I am exchanging emails with David Spragg when I think: It used to take two or three months for a message to ‘cross the pond’. The same for a response. We’ve just done a year’s communication in five minutes! How did they do commerce then(in the days of sailing ships)?
Is it just me, or does anyone else ever think about this stuff?
I look at an empty light socket and think: If there was no Wal-Mart 800 feet from my house, with light bulbs on the shelf, how long would it take me make a glass bubble, find the material for a filament, form a threaded metal base, and assemble the pieces with a vacuum inside?
I guess my point here is our total dependance on a infrastructure that most of us are not really aware of, and technology that only a VERY small minority understands.

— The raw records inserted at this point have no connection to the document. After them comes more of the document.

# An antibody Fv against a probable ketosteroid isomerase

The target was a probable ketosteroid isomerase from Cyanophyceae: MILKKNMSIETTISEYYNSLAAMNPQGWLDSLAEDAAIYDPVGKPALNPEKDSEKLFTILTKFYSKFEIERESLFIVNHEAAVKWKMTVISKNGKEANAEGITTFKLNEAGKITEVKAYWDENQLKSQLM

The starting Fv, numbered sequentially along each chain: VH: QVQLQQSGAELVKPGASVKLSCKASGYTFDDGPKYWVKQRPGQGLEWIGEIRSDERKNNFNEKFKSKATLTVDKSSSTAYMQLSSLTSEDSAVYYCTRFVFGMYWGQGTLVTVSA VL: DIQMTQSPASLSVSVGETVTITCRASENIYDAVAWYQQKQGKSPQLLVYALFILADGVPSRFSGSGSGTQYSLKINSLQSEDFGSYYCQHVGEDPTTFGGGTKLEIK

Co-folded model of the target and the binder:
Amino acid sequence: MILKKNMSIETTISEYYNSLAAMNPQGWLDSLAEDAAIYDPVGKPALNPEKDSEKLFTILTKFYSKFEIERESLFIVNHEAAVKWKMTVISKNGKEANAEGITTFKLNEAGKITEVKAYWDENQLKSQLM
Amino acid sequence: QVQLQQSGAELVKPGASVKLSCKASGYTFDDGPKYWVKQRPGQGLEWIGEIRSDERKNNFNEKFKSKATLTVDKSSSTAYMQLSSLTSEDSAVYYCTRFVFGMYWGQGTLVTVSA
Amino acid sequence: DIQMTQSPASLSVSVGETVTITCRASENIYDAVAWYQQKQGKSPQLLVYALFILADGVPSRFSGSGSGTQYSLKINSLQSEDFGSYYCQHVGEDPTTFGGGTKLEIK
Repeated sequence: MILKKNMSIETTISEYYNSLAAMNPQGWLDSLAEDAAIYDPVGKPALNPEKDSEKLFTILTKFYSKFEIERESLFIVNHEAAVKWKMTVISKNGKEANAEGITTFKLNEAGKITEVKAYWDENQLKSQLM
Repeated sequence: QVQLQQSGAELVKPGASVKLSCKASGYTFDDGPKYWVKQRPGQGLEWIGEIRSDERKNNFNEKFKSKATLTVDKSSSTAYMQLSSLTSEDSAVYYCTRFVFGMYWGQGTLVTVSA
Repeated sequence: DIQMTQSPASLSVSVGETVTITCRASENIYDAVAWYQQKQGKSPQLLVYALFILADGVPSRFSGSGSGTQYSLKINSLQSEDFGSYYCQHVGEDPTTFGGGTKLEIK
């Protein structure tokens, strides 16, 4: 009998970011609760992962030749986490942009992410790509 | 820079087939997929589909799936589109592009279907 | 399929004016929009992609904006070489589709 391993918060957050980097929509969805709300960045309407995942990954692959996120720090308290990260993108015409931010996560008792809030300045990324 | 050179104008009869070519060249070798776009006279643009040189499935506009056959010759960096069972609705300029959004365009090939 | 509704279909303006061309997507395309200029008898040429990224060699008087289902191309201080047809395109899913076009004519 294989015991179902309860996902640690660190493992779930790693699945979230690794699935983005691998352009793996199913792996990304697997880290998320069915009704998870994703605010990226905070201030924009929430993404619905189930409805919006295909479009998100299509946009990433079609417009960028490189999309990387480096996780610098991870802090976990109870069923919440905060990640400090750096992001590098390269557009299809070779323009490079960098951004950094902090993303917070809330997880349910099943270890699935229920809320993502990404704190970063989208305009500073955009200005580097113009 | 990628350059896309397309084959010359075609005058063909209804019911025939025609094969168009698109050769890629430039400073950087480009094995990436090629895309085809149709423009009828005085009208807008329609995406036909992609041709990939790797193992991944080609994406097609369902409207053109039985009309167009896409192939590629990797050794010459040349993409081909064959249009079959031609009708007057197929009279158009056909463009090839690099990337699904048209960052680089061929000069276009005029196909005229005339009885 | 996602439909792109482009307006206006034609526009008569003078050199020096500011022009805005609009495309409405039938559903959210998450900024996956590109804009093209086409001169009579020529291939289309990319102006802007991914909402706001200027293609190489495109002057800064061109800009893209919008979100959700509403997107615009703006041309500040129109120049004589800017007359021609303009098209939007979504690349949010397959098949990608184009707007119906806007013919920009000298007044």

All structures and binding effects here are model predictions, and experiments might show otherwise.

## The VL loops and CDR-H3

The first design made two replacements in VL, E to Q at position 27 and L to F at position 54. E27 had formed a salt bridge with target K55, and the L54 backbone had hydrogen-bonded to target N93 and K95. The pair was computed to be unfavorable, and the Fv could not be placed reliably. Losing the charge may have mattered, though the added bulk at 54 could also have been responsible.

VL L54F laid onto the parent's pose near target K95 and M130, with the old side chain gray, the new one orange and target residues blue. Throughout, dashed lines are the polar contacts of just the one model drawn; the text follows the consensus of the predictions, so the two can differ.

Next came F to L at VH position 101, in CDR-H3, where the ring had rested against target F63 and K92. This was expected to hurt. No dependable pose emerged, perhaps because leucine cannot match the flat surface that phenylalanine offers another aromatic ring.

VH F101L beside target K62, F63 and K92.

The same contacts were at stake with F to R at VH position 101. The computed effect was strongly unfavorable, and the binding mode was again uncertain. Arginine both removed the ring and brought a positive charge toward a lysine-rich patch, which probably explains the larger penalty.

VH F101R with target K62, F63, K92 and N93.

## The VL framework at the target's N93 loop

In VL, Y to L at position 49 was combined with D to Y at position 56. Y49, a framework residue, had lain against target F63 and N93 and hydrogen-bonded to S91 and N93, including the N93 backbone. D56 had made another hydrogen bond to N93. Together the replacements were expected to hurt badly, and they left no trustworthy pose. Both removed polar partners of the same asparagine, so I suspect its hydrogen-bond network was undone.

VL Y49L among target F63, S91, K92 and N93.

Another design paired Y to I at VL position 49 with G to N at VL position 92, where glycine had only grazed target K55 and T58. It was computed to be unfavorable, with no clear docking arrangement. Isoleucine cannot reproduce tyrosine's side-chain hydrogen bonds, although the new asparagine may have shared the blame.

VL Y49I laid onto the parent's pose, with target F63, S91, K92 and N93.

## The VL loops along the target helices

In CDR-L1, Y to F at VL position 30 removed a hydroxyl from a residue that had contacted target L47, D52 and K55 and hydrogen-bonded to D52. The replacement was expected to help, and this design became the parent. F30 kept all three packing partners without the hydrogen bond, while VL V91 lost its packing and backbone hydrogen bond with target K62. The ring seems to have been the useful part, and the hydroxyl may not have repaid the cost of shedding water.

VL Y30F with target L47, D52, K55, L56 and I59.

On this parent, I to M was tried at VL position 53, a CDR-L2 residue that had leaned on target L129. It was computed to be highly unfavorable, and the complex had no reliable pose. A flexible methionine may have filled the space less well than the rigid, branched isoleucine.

Take the automobile. Don’t even consider building an internal combustion engine from scratch (and refining the fuel to run it), just consider a simple wheel and tire. Try forming some heavy gauge metal into a perfect circle, gathering rubber (not to mention the synthetics and reinforcing bands used now), curing the raw material and forming it into a tire (I have no idea how this is done) and making the air valve (we’ll also leave out the pump needed to inflate the tire).
Again, the invisible infrastructure that our whole society floats on.

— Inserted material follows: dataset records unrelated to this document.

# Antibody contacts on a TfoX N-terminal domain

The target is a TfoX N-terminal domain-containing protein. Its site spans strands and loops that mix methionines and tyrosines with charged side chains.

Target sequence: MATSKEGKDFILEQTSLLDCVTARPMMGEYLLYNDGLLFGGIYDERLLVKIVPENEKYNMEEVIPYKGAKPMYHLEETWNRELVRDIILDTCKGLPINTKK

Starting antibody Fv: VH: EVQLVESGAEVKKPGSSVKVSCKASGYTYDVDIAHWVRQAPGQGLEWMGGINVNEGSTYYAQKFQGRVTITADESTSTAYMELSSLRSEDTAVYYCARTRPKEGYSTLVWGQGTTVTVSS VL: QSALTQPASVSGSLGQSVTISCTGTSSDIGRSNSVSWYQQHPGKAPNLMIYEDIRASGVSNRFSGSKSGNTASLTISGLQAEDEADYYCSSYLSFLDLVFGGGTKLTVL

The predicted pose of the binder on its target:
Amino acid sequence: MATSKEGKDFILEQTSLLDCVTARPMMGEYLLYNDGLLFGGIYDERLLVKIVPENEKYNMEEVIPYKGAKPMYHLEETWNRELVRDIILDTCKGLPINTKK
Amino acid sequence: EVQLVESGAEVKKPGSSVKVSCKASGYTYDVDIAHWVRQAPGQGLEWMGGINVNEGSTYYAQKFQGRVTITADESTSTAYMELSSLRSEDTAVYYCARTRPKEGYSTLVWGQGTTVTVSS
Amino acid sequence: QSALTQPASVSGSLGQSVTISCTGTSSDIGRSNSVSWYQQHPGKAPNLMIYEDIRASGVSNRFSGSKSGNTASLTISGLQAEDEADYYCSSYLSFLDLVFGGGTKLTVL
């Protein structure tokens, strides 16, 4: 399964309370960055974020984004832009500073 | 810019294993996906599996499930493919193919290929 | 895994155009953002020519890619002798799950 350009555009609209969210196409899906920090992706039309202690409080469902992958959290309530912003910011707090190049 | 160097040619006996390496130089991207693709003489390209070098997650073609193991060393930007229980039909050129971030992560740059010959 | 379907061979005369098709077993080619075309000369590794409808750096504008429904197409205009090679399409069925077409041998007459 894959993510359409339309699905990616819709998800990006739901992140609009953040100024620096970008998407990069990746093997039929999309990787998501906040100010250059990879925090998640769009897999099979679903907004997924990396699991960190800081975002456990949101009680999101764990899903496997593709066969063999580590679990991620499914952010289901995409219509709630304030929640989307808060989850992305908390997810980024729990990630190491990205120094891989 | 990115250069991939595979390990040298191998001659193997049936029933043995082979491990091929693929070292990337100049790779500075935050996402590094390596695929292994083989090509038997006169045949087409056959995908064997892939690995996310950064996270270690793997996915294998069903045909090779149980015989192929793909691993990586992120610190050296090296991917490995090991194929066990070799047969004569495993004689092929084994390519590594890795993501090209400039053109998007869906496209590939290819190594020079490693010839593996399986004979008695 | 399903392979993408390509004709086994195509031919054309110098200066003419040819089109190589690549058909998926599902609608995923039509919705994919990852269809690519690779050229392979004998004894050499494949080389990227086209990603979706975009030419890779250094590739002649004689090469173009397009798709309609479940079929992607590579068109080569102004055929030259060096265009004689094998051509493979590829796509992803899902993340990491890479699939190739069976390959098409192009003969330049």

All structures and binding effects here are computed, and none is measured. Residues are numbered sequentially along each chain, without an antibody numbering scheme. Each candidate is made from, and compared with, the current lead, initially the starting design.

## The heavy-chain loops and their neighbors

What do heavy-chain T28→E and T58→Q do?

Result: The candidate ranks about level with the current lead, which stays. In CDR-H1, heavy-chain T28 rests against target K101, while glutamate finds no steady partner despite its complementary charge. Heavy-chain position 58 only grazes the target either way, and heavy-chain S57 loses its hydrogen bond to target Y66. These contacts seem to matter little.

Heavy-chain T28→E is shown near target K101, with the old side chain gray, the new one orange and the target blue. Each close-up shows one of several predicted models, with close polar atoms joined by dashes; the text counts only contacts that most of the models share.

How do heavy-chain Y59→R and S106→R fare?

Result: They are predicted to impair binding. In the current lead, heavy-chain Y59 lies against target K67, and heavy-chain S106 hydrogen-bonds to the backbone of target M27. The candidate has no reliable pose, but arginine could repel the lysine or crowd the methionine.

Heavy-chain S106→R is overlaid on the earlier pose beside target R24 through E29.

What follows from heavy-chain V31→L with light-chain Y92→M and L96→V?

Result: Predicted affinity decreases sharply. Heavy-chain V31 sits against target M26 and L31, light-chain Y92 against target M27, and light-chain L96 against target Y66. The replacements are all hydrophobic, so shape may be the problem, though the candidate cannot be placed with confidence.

Don’t even get me started on multi-layer circuit boards, or large scale integrated circuits, or cell phones.
A couple of years ago I was working for a computer company that reorganized and moved to a new location about twenty miles away. I liked the tacos from the taco stand near the previous location so one day I took a long lunch and drove the twenty miles to the taco stand.
As I’m driving, it occurs to me that it wasn’t that long ago that most people never traveled twenty miles from home in their entire life! Let alone traveling twenty miles(forty miles round trip) to get a taco for lunch.
Does anyone else ever think about this stuff? Or is it just me?
At the computer store where I worked, we got a flyer from an office supply store. It was eight pages (newspaper size) of pencils, pens, markers, writing instruments in general. I think to myself: How long ago was it that a large portion of the population couldn’t read or write?
Does anyone else ever think about this stuff? Or is it just me?
I want to die quietly in my sleep, like my grandfather.
Not screaming in terror, like his twenty seven passengers.